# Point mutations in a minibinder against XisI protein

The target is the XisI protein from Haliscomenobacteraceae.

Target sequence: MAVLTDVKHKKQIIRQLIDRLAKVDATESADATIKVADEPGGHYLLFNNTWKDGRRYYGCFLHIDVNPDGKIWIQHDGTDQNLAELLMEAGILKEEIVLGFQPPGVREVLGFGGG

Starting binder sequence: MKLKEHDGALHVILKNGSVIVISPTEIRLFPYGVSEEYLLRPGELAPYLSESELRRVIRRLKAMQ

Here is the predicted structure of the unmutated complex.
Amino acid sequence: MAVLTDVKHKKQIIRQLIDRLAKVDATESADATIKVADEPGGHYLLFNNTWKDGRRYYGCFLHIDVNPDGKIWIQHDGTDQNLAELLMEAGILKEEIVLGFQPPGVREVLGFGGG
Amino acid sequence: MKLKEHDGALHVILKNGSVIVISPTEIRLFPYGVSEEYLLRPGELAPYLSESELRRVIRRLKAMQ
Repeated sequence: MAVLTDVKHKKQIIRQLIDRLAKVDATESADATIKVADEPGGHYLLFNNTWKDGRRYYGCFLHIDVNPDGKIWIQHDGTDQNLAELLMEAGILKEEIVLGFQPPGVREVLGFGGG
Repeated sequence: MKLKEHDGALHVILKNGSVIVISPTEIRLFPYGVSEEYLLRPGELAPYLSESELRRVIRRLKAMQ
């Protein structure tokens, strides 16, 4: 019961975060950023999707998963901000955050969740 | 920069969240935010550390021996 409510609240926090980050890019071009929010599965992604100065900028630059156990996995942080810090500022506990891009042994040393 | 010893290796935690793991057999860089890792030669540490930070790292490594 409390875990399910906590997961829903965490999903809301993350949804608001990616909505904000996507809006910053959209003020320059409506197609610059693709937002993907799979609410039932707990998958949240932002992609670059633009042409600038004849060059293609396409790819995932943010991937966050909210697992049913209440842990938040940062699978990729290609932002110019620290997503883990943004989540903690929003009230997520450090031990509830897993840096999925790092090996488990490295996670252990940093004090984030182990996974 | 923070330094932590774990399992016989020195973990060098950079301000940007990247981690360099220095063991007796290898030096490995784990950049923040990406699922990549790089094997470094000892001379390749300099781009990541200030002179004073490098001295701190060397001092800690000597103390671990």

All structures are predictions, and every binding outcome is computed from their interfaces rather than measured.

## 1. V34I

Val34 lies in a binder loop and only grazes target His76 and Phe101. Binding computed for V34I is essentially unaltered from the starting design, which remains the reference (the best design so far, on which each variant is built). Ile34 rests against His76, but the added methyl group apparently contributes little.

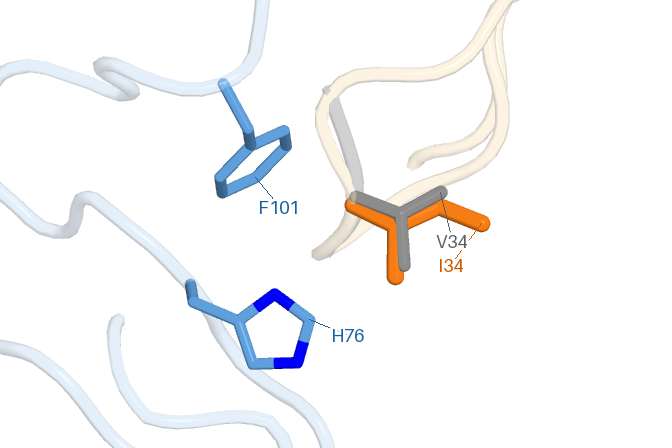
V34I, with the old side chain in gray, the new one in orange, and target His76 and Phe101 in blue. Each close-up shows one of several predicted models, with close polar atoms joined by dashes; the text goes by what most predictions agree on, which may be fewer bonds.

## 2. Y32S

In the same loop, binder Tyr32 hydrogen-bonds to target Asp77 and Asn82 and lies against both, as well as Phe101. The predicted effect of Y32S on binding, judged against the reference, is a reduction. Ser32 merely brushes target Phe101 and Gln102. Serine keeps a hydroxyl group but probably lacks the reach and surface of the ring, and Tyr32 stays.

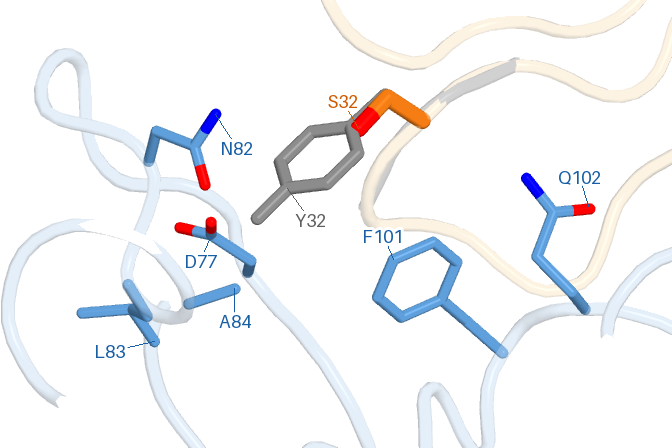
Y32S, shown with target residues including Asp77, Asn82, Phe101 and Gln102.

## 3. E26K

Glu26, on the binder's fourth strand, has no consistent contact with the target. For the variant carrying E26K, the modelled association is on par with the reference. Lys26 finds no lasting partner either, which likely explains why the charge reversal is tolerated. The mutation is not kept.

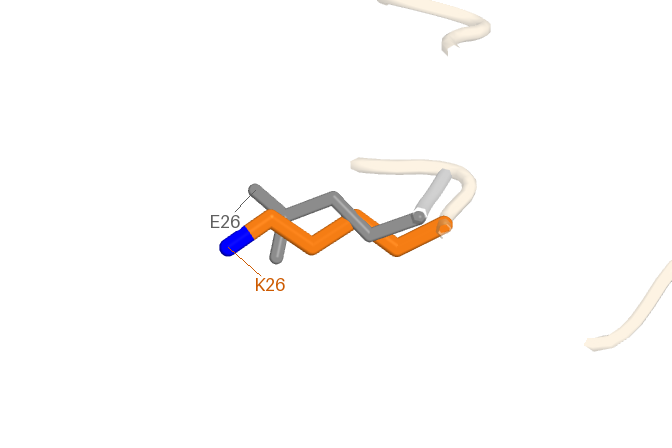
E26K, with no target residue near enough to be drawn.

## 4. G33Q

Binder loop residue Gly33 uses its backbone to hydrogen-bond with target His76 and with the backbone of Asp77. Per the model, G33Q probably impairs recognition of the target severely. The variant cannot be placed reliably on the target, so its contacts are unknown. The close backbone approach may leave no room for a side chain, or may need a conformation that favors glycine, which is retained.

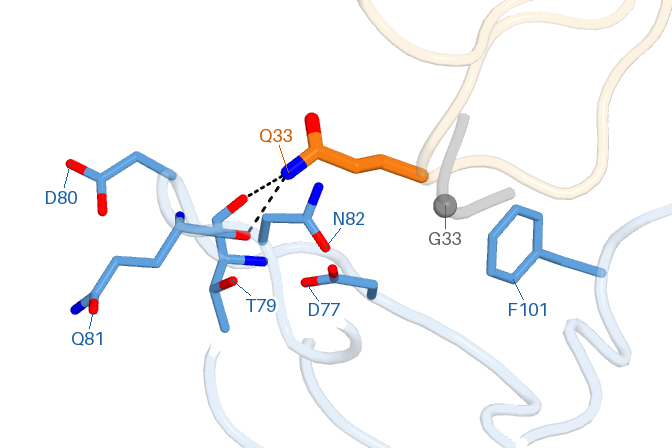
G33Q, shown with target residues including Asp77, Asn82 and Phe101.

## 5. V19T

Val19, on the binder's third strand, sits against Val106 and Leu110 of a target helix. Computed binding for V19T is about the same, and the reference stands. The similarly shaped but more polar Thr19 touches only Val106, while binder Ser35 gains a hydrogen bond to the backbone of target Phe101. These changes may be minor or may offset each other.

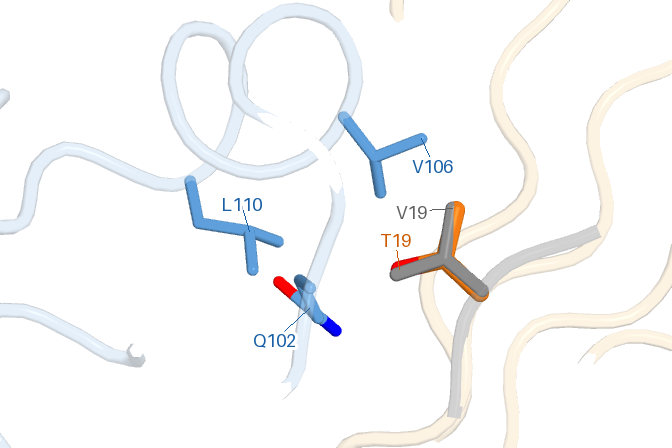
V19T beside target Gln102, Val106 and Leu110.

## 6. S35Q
###
## What to do
Your task is to return each line of the data above that contains the string "acid".

## Finished exercise
Amino acid sequence: MAVLTDVKHKKQIIRQLIDRLAKVDATESADATIKVADEPGGHYLLFNNTWKDGRRYYGCFLHIDVNPDGKIWIQHDGTDQNLAELLMEAGILKEEIVLGFQPPGVREVLGFGGG
Amino acid sequence: MKLKEHDGALHVILKNGSVIVISPTEIRLFPYGVSEEYLLRPGELAPYLSESELRRVIRRLKAMQ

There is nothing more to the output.